### How to complete this task
All of the entries below need repeating exactly, apart from their images.

### Records provided

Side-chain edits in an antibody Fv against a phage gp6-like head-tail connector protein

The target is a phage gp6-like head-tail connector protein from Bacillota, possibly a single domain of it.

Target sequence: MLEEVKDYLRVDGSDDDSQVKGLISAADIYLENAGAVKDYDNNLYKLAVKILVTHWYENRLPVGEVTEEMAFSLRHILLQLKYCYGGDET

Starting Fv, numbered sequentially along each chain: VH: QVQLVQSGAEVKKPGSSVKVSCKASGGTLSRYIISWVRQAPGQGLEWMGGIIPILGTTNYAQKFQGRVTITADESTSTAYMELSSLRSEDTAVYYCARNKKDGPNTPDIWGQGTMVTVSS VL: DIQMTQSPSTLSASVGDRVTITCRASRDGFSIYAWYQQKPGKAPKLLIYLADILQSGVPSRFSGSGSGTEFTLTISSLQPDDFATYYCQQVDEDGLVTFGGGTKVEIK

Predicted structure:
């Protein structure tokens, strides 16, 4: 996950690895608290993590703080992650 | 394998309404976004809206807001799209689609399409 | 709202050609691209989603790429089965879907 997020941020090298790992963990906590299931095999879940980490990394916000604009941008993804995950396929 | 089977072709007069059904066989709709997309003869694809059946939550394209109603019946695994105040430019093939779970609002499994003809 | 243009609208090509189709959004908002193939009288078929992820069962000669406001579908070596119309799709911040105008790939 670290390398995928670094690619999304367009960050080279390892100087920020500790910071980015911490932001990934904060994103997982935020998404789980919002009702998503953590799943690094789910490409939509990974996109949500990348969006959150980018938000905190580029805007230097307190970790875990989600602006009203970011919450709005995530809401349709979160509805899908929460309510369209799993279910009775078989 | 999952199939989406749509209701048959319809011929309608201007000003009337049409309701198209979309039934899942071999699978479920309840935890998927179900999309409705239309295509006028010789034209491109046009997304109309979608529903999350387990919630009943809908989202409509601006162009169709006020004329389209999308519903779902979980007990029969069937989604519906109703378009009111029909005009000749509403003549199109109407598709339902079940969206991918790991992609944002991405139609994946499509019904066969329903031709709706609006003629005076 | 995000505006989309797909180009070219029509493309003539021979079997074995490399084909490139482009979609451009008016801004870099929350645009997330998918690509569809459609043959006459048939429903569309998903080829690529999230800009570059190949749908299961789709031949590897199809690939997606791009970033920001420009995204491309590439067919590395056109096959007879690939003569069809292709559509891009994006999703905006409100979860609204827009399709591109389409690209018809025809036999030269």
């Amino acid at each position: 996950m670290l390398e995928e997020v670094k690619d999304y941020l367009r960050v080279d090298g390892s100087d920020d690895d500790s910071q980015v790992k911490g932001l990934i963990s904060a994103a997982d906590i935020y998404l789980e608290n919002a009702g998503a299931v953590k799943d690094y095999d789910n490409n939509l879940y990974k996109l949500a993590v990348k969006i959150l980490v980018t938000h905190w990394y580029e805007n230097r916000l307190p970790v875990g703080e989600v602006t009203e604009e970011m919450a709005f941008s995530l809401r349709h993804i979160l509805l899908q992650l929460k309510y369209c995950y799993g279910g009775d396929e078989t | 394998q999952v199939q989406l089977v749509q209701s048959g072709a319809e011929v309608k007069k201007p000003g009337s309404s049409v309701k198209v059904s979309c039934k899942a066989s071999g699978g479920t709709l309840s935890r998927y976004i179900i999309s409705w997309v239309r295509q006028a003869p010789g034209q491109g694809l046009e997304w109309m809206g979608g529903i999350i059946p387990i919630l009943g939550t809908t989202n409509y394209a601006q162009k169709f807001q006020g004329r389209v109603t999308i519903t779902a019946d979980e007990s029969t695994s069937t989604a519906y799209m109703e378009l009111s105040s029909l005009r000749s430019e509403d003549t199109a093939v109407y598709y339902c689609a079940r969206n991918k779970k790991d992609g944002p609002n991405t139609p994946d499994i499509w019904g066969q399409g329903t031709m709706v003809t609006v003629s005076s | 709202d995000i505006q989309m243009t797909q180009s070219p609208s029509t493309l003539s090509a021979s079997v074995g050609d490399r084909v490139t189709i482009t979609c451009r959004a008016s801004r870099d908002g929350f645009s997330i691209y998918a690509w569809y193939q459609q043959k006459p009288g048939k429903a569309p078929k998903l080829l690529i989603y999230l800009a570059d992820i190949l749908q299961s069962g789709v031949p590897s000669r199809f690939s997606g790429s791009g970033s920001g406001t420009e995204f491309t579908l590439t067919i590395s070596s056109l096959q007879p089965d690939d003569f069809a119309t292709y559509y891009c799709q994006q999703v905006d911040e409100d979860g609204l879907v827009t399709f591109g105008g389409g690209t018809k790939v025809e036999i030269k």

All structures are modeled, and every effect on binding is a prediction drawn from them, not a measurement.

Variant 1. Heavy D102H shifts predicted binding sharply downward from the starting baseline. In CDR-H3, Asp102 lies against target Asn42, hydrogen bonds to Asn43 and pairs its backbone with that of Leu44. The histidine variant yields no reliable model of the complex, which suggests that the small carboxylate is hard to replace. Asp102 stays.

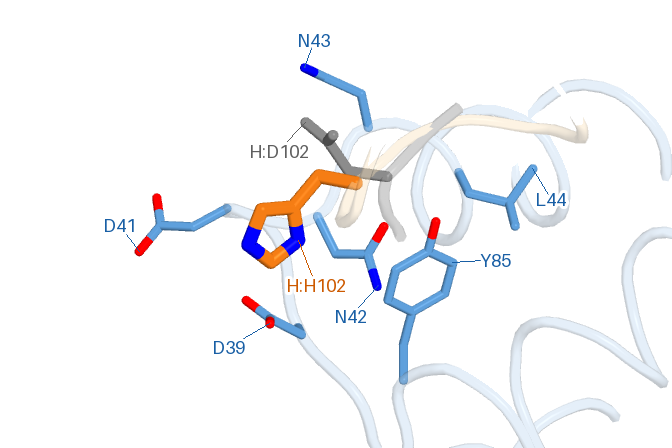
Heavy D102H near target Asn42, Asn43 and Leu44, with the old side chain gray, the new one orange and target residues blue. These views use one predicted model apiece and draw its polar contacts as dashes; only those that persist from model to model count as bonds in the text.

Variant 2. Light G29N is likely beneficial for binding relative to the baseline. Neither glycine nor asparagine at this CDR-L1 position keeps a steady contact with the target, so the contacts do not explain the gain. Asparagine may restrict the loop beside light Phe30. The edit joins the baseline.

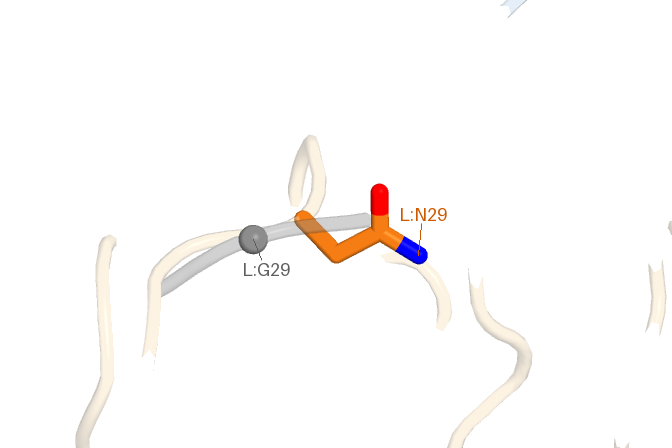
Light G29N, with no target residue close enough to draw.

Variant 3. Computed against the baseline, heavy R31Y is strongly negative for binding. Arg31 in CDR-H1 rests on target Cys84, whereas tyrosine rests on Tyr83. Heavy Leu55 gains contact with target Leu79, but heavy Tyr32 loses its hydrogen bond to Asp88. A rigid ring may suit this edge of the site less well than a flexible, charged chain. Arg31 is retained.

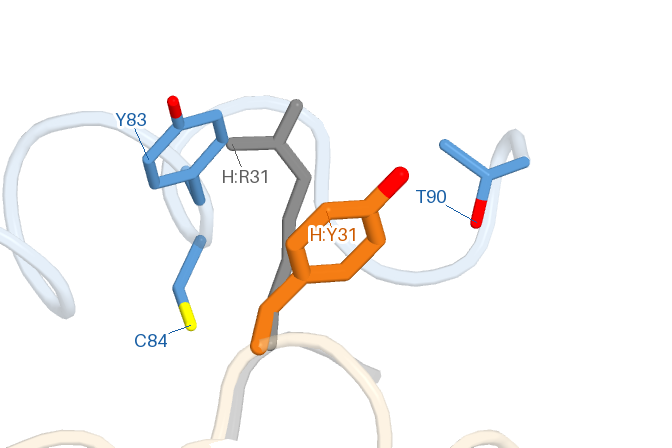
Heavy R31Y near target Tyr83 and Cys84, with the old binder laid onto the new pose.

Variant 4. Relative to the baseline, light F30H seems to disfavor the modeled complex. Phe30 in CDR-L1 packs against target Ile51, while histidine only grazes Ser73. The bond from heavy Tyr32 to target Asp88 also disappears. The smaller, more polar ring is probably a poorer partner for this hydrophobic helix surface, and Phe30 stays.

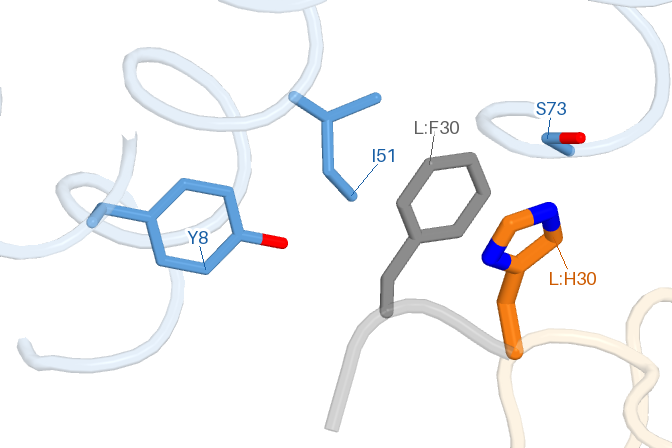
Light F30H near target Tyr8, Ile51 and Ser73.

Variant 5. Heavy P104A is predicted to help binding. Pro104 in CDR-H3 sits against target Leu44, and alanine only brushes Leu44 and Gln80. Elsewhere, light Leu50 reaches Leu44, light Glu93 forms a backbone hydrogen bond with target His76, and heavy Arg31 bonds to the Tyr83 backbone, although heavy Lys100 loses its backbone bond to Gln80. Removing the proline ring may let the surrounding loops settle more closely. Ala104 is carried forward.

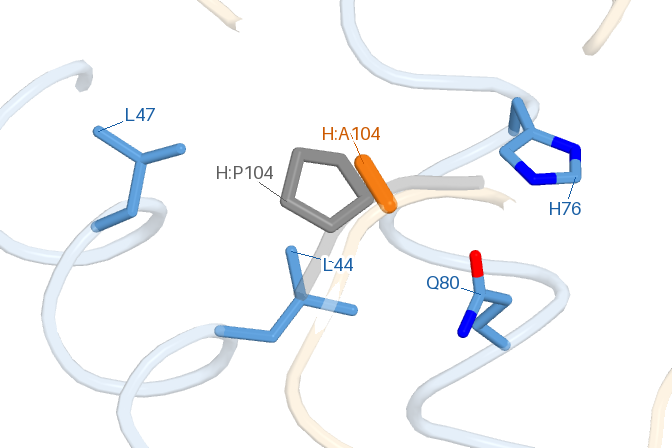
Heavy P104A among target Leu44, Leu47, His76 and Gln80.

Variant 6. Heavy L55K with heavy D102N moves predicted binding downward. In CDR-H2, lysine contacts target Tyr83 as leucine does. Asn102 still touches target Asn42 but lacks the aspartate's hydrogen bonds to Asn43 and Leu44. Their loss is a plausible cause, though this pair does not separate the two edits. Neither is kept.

### Solution for this problem
Side-chain edits in an antibody Fv against a phage gp6-like head-tail connector protein

The target is a phage gp6-like head-tail connector protein from Bacillota, possibly a single domain of it.

Target sequence: MLEEVKDYLRVDGSDDDSQVKGLISAADIYLENAGAVKDYDNNLYKLAVKILVTHWYENRLPVGEVTEEMAFSLRHILLQLKYCYGGDET

Starting Fv, numbered sequentially along each chain: VH: QVQLVQSGAEVKKPGSSVKVSCKASGGTLSRYIISWVRQAPGQGLEWMGGIIPILGTTNYAQKFQGRVTITADESTSTAYMELSSLRSEDTAVYYCARNKKDGPNTPDIWGQGTMVTVSS VL: DIQMTQSPSTLSASVGDRVTITCRASRDGFSIYAWYQQKPGKAPKLLIYLADILQSGVPSRFSGSGSGTEFTLTISSLQPDDFATYYCQQVDEDGLVTFGGGTKVEIK

Predicted structure:
């Protein structure tokens, strides 16, 4: 996950690895608290993590703080992650 | 394998309404976004809206807001799209689609399409 | 709202050609691209989603790429089965879907 997020941020090298790992963990906590299931095999879940980490990394916000604009941008993804995950396929 | 089977072709007069059904066989709709997309003869694809059946939550394209109603019946695994105040430019093939779970609002499994003809 | 243009609208090509189709959004908002193939009288078929992820069962000669406001579908070596119309799709911040105008790939 670290390398995928670094690619999304367009960050080279390892100087920020500790910071980015911490932001990934904060994103997982935020998404789980919002009702998503953590799943690094789910490409939509990974996109949500990348969006959150980018938000905190580029805007230097307190970790875990989600602006009203970011919450709005995530809401349709979160509805899908929460309510369209799993279910009775078989 | 999952199939989406749509209701048959319809011929309608201007000003009337049409309701198209979309039934899942071999699978479920309840935890998927179900999309409705239309295509006028010789034209491109046009997304109309979608529903999350387990919630009943809908989202409509601006162009169709006020004329389209999308519903779902979980007990029969069937989604519906109703378009009111029909005009000749509403003549199109109407598709339902079940969206991918790991992609944002991405139609994946499509019904066969329903031709709706609006003629005076 | 995000505006989309797909180009070219029509493309003539021979079997074995490399084909490139482009979609451009008016801004870099929350645009997330998918690509569809459609043959006459048939429903569309998903080829690529999230800009570059190949749908299961789709031949590897199809690939997606791009970033920001420009995204491309590439067919590395056109096959007879690939003569069809292709559509891009994006999703905006409100979860609204827009399709591109389409690209018809025809036999030269």
């Amino acid at each position: 996950m670290l390398e995928e997020v670094k690619d999304y941020l367009r960050v080279d090298g390892s100087d920020d690895d500790s910071q980015v790992k911490g932001l990934i963990s904060a994103a997982d906590i935020y998404l789980e608290n919002a009702g998503a299931v953590k799943d690094y095999d789910n490409n939509l879940y990974k996109l949500a993590v990348k969006i959150l980490v980018t938000h905190w990394y580029e805007n230097r916000l307190p970790v875990g703080e989600v602006t009203e604009e970011m919450a709005f941008s995530l809401r349709h993804i979160l509805l899908q992650l929460k309510y369209c995950y799993g279910g009775d396929e078989t | 394998q999952v199939q989406l089977v749509q209701s048959g072709a319809e011929v309608k007069k201007p000003g009337s309404s049409v309701k198209v059904s979309c039934k899942a066989s071999g699978g479920t709709l309840s935890r998927y976004i179900i999309s409705w997309v239309r295509q006028a003869p010789g034209q491109g694809l046009e997304w109309m809206g979608g529903i999350i059946p387990i919630l009943g939550t809908t989202n409509y394209a601006q162009k169709f807001q006020g004329r389209v109603t999308i519903t779902a019946d979980e007990s029969t695994s069937t989604a519906y799209m109703e378009l009111s105040s029909l005009r000749s430019e509403d003549t199109a093939v109407y598709y339902c689609a079940r969206n991918k779970k790991d992609g944002p609002n991405t139609p994946d499994i499509w019904g066969q399409g329903t031709m709706v003809t609006v003629s005076s | 709202d995000i505006q989309m243009t797909q180009s070219p609208s029509t493309l003539s090509a021979s079997v074995g050609d490399r084909v490139t189709i482009t979609c451009r959004a008016s801004r870099d908002g929350f645009s997330i691209y998918a690509w569809y193939q459609q043959k006459p009288g048939k429903a569309p078929k998903l080829l690529i989603y999230l800009a570059d992820i190949l749908q299961s069962g789709v031949p590897s000669r199809f690939s997606g790429s791009g970033s920001g406001t420009e995204f491309t579908l590439t067919i590395s070596s056109l096959q007879p089965d690939d003569f069809a119309t292709y559509y891009c799709q994006q999703v905006d911040e409100d979860g609204l879907v827009t399709f591109g105008g389409g690209t018809k790939v025809e036999i030269k």

All structures are modeled, and every effect on binding is a prediction drawn from them, not a measurement.

Variant 1. Heavy D102H shifts predicted binding sharply downward from the starting baseline. In CDR-H3, Asp102 lies against target Asn42, hydrogen bonds to Asn43 and pairs its backbone with that of Leu44. The histidine variant yields no reliable model of the complex, which suggests that the small carboxylate is hard to replace. Asp102 stays.

Heavy D102H near target Asn42, Asn43 and Leu44, with the old side chain gray, the new one orange and target residues blue. These views use one predicted model apiece and draw its polar contacts as dashes; only those that persist from model to model count as bonds in the text.

Variant 2. Light G29N is likely beneficial for binding relative to the baseline. Neither glycine nor asparagine at this CDR-L1 position keeps a steady contact with the target, so the contacts do not explain the gain. Asparagine may restrict the loop beside light Phe30. The edit joins the baseline.

Light G29N, with no target residue close enough to draw.

Variant 3. Computed against the baseline, heavy R31Y is strongly negative for binding. Arg31 in CDR-H1 rests on target Cys84, whereas tyrosine rests on Tyr83. Heavy Leu55 gains contact with target Leu79, but heavy Tyr32 loses its hydrogen bond to Asp88. A rigid ring may suit this edge of the site less well than a flexible, charged chain. Arg31 is retained.

Heavy R31Y near target Tyr83 and Cys84, with the old binder laid onto the new pose.

Variant 4. Relative to the baseline, light F30H seems to disfavor the modeled complex. Phe30 in CDR-L1 packs against target Ile51, while histidine only grazes Ser73. The bond from heavy Tyr32 to target Asp88 also disappears. The smaller, more polar ring is probably a poorer partner for this hydrophobic helix surface, and Phe30 stays.

Light F30H near target Tyr8, Ile51 and Ser73.

Variant 5. Heavy P104A is predicted to help binding. Pro104 in CDR-H3 sits against target Leu44, and alanine only brushes Leu44 and Gln80. Elsewhere, light Leu50 reaches Leu44, light Glu93 forms a backbone hydrogen bond with target His76, and heavy Arg31 bonds to the Tyr83 backbone, although heavy Lys100 loses its backbone bond to Gln80. Removing the proline ring may let the surrounding loops settle more closely. Ala104 is carried forward.

Heavy P104A among target Leu44, Leu47, His76 and Gln80.

Variant 6. Heavy L55K with heavy D102N moves predicted binding downward. In CDR-H2, lysine contacts target Tyr83 as leucine does. Asn102 still touches target Asn42 but lacks the aspartate's hydrogen bonds to Asn43 and Leu44. Their loss is a plausible cause, though this pair does not separate the two edits. Neither is kept.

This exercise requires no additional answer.